- **Task to complete**:
Determine the number of lines below that contain the string "about", and state only that number.

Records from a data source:
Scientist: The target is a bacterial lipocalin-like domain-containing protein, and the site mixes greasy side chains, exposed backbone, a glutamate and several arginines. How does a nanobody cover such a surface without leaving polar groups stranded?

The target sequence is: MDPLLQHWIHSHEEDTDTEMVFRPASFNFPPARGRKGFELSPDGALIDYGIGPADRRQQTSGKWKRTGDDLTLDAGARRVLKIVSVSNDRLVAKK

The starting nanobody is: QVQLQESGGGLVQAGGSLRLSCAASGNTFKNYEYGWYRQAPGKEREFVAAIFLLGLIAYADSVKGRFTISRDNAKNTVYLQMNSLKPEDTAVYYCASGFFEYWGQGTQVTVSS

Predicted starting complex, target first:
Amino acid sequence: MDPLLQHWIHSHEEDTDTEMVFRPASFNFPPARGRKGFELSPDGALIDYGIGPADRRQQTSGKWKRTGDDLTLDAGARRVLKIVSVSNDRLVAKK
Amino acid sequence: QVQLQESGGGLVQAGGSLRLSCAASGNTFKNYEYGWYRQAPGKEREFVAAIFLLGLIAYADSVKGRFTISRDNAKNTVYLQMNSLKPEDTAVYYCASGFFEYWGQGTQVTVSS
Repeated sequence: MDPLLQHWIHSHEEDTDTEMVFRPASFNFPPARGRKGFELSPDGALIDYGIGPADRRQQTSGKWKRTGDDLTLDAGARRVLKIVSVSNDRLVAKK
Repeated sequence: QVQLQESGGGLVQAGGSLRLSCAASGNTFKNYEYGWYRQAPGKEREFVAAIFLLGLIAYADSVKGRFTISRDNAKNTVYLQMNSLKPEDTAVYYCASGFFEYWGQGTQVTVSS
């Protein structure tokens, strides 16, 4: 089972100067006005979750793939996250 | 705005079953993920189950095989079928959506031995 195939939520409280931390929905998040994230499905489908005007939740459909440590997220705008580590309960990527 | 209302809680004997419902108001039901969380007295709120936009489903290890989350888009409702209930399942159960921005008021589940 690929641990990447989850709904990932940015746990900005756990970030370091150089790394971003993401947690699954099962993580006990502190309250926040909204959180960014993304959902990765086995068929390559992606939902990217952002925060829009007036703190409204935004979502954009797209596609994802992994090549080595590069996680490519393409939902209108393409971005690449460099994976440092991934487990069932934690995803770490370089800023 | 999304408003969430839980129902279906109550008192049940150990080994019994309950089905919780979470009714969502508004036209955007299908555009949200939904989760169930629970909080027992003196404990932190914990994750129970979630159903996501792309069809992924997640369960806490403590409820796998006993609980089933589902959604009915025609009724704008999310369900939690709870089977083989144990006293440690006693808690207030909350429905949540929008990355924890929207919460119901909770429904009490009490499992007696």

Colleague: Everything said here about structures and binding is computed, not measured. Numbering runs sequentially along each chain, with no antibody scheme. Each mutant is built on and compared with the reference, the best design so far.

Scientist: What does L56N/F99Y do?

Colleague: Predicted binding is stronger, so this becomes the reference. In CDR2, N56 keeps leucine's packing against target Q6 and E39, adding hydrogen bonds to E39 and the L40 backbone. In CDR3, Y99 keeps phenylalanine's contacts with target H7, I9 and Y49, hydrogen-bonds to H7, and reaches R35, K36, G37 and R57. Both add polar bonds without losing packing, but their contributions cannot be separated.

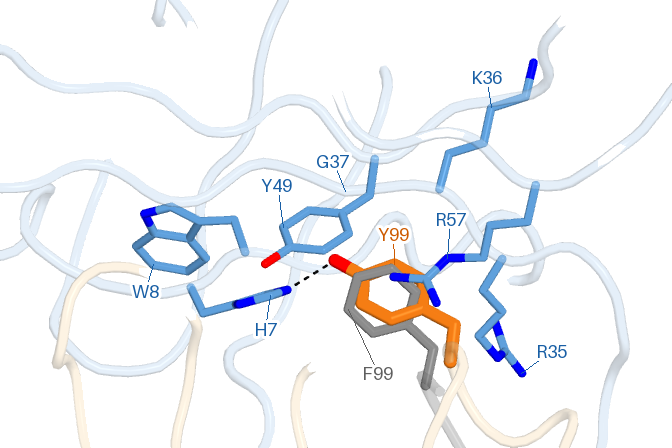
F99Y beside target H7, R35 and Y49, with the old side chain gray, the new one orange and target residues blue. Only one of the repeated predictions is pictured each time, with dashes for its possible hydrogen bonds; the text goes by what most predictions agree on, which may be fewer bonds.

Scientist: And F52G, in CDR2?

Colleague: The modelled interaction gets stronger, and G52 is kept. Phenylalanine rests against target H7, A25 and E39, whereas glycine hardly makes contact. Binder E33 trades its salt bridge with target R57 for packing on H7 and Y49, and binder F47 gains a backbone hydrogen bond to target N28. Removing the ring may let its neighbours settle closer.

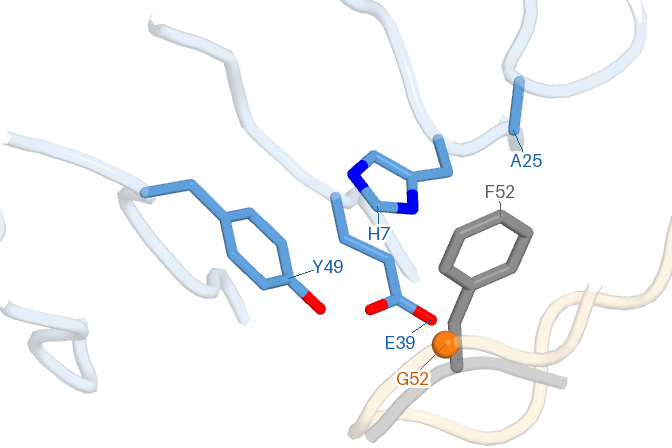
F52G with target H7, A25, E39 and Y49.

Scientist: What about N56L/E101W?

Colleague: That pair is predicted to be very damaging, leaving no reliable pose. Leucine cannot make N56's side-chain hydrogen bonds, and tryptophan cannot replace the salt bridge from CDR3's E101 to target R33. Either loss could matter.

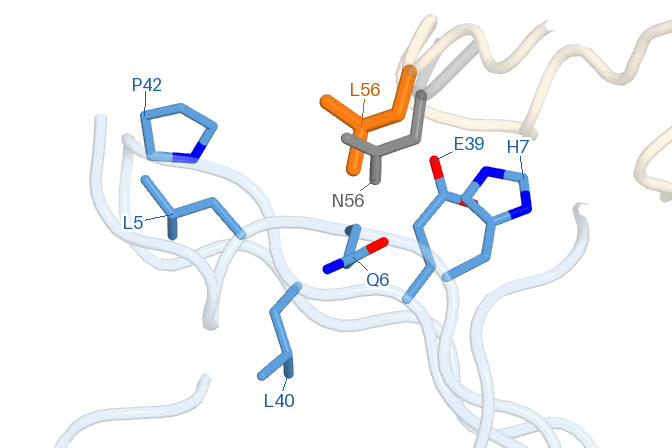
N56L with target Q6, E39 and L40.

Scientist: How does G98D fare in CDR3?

- **Answer to this exercise**:
2